**YOUR OBJECTIVE**
All of the data that appears below is to be given again precisely as written.

**SUPPLIED RECORDS**
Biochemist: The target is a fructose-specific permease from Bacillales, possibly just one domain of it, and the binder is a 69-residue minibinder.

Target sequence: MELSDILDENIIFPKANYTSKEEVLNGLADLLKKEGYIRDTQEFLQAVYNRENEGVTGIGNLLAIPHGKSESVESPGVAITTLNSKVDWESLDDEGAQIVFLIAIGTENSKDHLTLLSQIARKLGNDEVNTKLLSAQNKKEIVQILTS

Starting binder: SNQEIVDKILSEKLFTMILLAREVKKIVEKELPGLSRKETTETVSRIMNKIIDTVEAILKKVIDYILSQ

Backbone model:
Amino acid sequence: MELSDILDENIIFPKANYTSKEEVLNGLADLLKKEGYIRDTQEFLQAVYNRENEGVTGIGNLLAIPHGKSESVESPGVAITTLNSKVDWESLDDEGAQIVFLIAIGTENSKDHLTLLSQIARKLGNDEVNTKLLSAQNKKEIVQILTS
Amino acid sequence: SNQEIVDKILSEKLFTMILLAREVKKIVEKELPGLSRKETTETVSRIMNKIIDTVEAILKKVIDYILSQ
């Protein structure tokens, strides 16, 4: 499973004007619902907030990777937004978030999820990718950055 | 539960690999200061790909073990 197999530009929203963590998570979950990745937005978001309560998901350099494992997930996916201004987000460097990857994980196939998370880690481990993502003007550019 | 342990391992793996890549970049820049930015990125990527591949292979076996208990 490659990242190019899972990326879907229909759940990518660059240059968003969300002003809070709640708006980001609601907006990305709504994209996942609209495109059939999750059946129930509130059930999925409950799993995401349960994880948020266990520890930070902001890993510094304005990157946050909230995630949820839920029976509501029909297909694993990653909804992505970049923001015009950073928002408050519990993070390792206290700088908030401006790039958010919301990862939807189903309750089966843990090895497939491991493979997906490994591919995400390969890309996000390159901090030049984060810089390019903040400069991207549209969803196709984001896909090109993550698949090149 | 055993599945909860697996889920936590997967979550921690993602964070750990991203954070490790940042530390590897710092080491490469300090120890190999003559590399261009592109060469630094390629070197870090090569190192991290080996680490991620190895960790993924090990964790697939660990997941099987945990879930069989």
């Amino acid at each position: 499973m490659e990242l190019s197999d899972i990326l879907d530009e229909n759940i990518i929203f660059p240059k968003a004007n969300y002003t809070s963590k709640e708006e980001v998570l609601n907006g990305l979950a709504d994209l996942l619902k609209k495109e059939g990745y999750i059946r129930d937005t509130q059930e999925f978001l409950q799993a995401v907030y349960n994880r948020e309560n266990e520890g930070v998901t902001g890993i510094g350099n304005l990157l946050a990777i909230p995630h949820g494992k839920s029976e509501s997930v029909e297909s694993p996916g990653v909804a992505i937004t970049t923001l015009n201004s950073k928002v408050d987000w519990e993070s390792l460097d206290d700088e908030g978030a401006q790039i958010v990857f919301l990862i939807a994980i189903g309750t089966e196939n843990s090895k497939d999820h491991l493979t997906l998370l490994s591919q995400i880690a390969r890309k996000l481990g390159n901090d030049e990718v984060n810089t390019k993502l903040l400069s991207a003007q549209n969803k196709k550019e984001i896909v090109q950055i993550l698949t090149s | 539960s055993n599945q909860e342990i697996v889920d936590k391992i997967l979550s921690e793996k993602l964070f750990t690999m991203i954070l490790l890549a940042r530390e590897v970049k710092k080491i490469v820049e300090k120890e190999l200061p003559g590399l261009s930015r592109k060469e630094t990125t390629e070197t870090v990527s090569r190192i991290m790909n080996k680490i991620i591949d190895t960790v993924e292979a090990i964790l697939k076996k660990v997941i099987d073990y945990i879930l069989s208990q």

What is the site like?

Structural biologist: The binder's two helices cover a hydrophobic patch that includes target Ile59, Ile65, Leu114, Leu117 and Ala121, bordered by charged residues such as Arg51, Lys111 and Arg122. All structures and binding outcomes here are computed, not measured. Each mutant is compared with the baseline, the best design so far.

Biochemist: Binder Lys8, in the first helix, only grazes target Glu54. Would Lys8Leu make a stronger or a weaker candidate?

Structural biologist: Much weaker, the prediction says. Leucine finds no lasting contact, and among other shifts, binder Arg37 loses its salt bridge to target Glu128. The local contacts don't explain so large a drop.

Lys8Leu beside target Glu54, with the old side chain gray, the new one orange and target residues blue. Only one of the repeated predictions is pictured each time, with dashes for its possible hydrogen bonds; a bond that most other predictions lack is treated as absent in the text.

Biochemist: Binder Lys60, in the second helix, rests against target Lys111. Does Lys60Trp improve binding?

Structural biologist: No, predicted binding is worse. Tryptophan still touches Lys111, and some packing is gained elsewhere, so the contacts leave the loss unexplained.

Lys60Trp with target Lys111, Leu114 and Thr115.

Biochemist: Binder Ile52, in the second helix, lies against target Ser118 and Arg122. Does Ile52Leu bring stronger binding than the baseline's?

**FINISHED TASK**
Biochemist: The target is a fructose-specific permease from Bacillales, possibly just one domain of it, and the binder is a 69-residue minibinder.

Target sequence: MELSDILDENIIFPKANYTSKEEVLNGLADLLKKEGYIRDTQEFLQAVYNRENEGVTGIGNLLAIPHGKSESVESPGVAITTLNSKVDWESLDDEGAQIVFLIAIGTENSKDHLTLLSQIARKLGNDEVNTKLLSAQNKKEIVQILTS

Starting binder: SNQEIVDKILSEKLFTMILLAREVKKIVEKELPGLSRKETTETVSRIMNKIIDTVEAILKKVIDYILSQ

Backbone model:
Amino acid sequence: MELSDILDENIIFPKANYTSKEEVLNGLADLLKKEGYIRDTQEFLQAVYNRENEGVTGIGNLLAIPHGKSESVESPGVAITTLNSKVDWESLDDEGAQIVFLIAIGTENSKDHLTLLSQIARKLGNDEVNTKLLSAQNKKEIVQILTS
Amino acid sequence: SNQEIVDKILSEKLFTMILLAREVKKIVEKELPGLSRKETTETVSRIMNKIIDTVEAILKKVIDYILSQ
């Protein structure tokens, strides 16, 4: 499973004007619902907030990777937004978030999820990718950055 | 539960690999200061790909073990 197999530009929203963590998570979950990745937005978001309560998901350099494992997930996916201004987000460097990857994980196939998370880690481990993502003007550019 | 342990391992793996890549970049820049930015990125990527591949292979076996208990 490659990242190019899972990326879907229909759940990518660059240059968003969300002003809070709640708006980001609601907006990305709504994209996942609209495109059939999750059946129930509130059930999925409950799993995401349960994880948020266990520890930070902001890993510094304005990157946050909230995630949820839920029976509501029909297909694993990653909804992505970049923001015009950073928002408050519990993070390792206290700088908030401006790039958010919301990862939807189903309750089966843990090895497939491991493979997906490994591919995400390969890309996000390159901090030049984060810089390019903040400069991207549209969803196709984001896909090109993550698949090149 | 055993599945909860697996889920936590997967979550921690993602964070750990991203954070490790940042530390590897710092080491490469300090120890190999003559590399261009592109060469630094390629070197870090090569190192991290080996680490991620190895960790993924090990964790697939660990997941099987945990879930069989």
């Amino acid at each position: 499973m490659e990242l190019s197999d899972i990326l879907d530009e229909n759940i990518i929203f660059p240059k968003a004007n969300y002003t809070s963590k709640e708006e980001v998570l609601n907006g990305l979950a709504d994209l996942l619902k609209k495109e059939g990745y999750i059946r129930d937005t509130q059930e999925f978001l409950q799993a995401v907030y349960n994880r948020e309560n266990e520890g930070v998901t902001g890993i510094g350099n304005l990157l946050a990777i909230p995630h949820g494992k839920s029976e509501s997930v029909e297909s694993p996916g990653v909804a992505i937004t970049t923001l015009n201004s950073k928002v408050d987000w519990e993070s390792l460097d206290d700088e908030g978030a401006q790039i958010v990857f919301l990862i939807a994980i189903g309750t089966e196939n843990s090895k497939d999820h491991l493979t997906l998370l490994s591919q995400i880690a390969r890309k996000l481990g390159n901090d030049e990718v984060n810089t390019k993502l903040l400069s991207a003007q549209n969803k196709k550019e984001i896909v090109q950055i993550l698949t090149s | 539960s055993n599945q909860e342990i697996v889920d936590k391992i997967l979550s921690e793996k993602l964070f750990t690999m991203i954070l490790l890549a940042r530390e590897v970049k710092k080491i490469v820049e300090k120890e190999l200061p003559g590399l261009s930015r592109k060469e630094t990125t390629e070197t870090v990527s090569r190192i991290m790909n080996k680490i991620i591949d190895t960790v993924e292979a090990i964790l697939k076996k660990v997941i099987d073990y945990i879930l069989s208990q």

What is the site like?

Structural biologist: The binder's two helices cover a hydrophobic patch that includes target Ile59, Ile65, Leu114, Leu117 and Ala121, bordered by charged residues such as Arg51, Lys111 and Arg122. All structures and binding outcomes here are computed, not measured. Each mutant is compared with the baseline, the best design so far.

Biochemist: Binder Lys8, in the first helix, only grazes target Glu54. Would Lys8Leu make a stronger or a weaker candidate?

Structural biologist: Much weaker, the prediction says. Leucine finds no lasting contact, and among other shifts, binder Arg37 loses its salt bridge to target Glu128. The local contacts don't explain so large a drop.

Lys8Leu beside target Glu54, with the old side chain gray, the new one orange and target residues blue. Only one of the repeated predictions is pictured each time, with dashes for its possible hydrogen bonds; a bond that most other predictions lack is treated as absent in the text.

Biochemist: Binder Lys60, in the second helix, rests against target Lys111. Does Lys60Trp improve binding?

Structural biologist: No, predicted binding is worse. Tryptophan still touches Lys111, and some packing is gained elsewhere, so the contacts leave the loss unexplained.

Lys60Trp with target Lys111, Leu114 and Thr115.

Biochemist: Binder Ile52, in the second helix, lies against target Ser118 and Arg122. Does Ile52Leu bring stronger binding than the baseline's?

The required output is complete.